START DATA FOR THE TASK

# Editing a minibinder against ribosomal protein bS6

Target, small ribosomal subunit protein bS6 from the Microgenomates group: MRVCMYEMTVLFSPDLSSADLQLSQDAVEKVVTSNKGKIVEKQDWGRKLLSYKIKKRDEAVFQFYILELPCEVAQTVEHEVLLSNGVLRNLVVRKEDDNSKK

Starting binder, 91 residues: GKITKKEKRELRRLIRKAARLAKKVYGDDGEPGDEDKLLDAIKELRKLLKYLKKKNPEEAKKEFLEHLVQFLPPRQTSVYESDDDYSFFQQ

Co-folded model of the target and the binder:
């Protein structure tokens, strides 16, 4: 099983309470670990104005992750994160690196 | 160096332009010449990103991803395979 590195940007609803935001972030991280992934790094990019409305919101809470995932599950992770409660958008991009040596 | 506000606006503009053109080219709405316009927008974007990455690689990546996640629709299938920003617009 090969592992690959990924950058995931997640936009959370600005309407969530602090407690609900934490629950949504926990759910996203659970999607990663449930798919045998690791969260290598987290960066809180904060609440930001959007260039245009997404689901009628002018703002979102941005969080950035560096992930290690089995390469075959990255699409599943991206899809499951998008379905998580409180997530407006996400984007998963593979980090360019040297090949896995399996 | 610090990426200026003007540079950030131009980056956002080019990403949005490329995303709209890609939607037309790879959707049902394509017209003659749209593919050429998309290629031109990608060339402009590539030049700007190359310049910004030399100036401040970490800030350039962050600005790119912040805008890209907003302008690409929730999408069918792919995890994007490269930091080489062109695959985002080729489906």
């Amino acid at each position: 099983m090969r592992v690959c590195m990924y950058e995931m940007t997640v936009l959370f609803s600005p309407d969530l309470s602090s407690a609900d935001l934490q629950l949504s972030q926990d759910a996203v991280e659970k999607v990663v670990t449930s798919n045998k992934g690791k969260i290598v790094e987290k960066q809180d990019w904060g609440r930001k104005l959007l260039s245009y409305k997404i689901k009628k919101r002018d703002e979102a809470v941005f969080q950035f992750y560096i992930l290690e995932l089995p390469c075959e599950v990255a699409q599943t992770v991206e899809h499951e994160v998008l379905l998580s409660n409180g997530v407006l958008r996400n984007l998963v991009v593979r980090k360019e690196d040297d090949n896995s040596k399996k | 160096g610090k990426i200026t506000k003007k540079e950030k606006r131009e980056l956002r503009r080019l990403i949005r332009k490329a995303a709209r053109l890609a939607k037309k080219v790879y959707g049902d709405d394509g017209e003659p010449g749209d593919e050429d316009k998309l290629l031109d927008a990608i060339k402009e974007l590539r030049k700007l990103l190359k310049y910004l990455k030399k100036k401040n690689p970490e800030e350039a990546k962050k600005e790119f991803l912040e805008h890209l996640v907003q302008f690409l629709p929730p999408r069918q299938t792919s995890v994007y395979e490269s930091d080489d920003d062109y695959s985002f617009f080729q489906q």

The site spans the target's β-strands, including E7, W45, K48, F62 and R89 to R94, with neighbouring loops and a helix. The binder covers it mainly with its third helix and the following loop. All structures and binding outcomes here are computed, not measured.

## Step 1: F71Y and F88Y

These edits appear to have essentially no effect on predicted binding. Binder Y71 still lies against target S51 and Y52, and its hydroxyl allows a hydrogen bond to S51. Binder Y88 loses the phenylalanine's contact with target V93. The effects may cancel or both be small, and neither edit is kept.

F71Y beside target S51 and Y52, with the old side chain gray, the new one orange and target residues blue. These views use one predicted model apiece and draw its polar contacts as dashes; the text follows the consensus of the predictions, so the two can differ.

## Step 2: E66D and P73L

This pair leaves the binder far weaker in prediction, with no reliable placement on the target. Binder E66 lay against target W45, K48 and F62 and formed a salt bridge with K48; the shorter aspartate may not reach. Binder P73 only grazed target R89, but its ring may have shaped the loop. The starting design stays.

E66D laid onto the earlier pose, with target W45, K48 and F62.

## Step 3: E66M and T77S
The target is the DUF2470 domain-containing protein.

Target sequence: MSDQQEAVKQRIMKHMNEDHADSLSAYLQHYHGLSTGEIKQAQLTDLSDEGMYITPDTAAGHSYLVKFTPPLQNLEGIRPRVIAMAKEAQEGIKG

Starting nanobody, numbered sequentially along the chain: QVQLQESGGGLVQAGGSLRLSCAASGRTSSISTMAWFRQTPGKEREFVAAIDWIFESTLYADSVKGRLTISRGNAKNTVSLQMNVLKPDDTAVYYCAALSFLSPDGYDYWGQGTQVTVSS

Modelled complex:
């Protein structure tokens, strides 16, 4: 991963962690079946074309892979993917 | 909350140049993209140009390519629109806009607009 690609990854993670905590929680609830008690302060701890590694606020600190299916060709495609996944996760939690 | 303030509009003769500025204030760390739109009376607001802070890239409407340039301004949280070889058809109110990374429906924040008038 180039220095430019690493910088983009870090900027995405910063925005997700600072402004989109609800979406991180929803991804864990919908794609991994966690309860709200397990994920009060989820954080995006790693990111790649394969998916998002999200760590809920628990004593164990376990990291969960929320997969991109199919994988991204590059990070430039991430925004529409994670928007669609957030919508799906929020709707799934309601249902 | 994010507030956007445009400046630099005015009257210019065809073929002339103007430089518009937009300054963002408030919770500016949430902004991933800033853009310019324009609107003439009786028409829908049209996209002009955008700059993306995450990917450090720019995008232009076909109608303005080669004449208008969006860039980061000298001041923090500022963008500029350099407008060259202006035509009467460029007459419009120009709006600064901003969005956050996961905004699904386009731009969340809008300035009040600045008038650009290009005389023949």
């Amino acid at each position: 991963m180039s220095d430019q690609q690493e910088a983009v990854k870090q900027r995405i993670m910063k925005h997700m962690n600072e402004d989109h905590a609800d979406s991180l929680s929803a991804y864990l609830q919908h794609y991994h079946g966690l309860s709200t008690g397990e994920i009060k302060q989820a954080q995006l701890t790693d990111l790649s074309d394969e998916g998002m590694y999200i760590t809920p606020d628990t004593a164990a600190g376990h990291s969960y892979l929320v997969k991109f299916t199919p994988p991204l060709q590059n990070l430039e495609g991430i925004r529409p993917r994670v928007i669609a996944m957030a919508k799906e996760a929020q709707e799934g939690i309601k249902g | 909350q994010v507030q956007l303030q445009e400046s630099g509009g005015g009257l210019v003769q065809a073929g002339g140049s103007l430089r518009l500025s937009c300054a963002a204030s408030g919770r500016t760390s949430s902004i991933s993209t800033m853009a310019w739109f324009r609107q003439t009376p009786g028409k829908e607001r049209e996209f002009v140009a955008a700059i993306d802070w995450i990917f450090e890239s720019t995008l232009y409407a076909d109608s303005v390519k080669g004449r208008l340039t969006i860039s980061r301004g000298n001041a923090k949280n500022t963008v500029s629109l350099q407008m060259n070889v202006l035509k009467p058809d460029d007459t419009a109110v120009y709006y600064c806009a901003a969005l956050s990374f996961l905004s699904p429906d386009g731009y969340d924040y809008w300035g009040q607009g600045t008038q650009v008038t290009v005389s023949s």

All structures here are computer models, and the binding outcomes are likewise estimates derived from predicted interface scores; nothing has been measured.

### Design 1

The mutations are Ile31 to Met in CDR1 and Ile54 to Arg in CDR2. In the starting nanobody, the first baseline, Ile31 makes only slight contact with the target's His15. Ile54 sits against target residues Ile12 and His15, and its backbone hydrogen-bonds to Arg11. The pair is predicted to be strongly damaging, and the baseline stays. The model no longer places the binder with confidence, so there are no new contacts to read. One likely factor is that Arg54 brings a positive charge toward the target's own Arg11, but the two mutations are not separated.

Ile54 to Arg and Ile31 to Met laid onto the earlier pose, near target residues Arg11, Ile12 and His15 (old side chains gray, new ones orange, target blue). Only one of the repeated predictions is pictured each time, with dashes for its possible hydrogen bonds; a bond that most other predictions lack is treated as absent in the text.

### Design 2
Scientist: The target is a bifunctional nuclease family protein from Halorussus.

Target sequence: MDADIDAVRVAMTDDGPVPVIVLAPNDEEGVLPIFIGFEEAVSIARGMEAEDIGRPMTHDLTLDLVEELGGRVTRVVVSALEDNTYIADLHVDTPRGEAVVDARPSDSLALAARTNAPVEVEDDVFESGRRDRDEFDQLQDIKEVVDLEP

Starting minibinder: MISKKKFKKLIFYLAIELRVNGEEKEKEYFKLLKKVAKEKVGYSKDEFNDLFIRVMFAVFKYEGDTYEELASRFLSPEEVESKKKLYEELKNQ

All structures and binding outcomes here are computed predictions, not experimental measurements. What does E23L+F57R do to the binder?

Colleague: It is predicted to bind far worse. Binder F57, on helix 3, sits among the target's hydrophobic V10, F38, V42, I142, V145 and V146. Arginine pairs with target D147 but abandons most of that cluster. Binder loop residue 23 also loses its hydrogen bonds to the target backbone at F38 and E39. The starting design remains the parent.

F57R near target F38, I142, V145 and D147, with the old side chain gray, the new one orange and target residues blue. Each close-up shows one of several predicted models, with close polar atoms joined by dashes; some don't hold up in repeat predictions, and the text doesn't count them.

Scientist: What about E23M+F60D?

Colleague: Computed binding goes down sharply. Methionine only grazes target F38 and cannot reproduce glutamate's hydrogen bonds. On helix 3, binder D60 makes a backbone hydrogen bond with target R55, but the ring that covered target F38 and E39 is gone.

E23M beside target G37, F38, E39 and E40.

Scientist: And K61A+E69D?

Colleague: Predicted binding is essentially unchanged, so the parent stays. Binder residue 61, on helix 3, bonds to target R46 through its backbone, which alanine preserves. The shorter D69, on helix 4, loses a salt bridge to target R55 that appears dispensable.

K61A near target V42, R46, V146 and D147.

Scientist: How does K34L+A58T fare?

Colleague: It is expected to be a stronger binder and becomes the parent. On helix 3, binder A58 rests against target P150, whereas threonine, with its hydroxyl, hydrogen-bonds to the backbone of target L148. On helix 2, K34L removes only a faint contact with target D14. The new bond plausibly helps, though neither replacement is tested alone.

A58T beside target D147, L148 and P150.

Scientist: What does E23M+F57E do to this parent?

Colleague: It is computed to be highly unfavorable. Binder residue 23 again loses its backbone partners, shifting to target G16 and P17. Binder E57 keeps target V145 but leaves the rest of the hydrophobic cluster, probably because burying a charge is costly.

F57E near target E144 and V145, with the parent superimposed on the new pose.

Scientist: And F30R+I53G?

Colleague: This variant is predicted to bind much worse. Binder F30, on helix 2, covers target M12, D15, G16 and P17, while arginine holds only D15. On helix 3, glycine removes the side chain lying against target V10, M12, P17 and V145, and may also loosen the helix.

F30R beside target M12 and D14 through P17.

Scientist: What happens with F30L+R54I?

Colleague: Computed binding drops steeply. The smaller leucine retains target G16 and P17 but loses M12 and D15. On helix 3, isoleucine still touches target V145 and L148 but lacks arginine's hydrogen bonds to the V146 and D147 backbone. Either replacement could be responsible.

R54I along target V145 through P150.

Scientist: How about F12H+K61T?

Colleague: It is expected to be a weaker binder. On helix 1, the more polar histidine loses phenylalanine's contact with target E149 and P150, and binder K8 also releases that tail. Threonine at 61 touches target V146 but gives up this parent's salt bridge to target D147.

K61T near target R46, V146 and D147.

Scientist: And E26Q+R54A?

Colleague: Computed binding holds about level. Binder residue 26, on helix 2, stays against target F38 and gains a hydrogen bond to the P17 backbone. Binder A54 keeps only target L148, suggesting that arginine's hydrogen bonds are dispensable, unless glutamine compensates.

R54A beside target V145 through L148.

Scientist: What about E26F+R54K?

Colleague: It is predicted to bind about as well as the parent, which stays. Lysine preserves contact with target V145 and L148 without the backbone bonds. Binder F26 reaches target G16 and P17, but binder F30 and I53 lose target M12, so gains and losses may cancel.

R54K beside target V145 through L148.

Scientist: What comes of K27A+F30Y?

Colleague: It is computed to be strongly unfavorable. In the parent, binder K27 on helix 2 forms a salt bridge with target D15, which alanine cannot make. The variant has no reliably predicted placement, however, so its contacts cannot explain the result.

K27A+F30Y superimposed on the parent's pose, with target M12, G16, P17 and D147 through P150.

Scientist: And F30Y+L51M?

END DATA FOR THE TASK

[ASSIGNMENT]:
In the listing above, locate the line with "Scientist: And K61A+E69D?" and the line with "Scientist: How does K34L+A58T fare?", then extract exactly those lines and every line between them, and nothing more.

[COMPLETED EXERCISE]:
Scientist: And K61A+E69D?

Colleague: Predicted binding is essentially unchanged, so the parent stays. Binder residue 61, on helix 3, bonds to target R46 through its backbone, which alanine preserves. The shorter D69, on helix 4, loses a salt bridge to target R55 that appears dispensable.

K61A near target V42, R46, V146 and D147.

Scientist: How does K34L+A58T fare?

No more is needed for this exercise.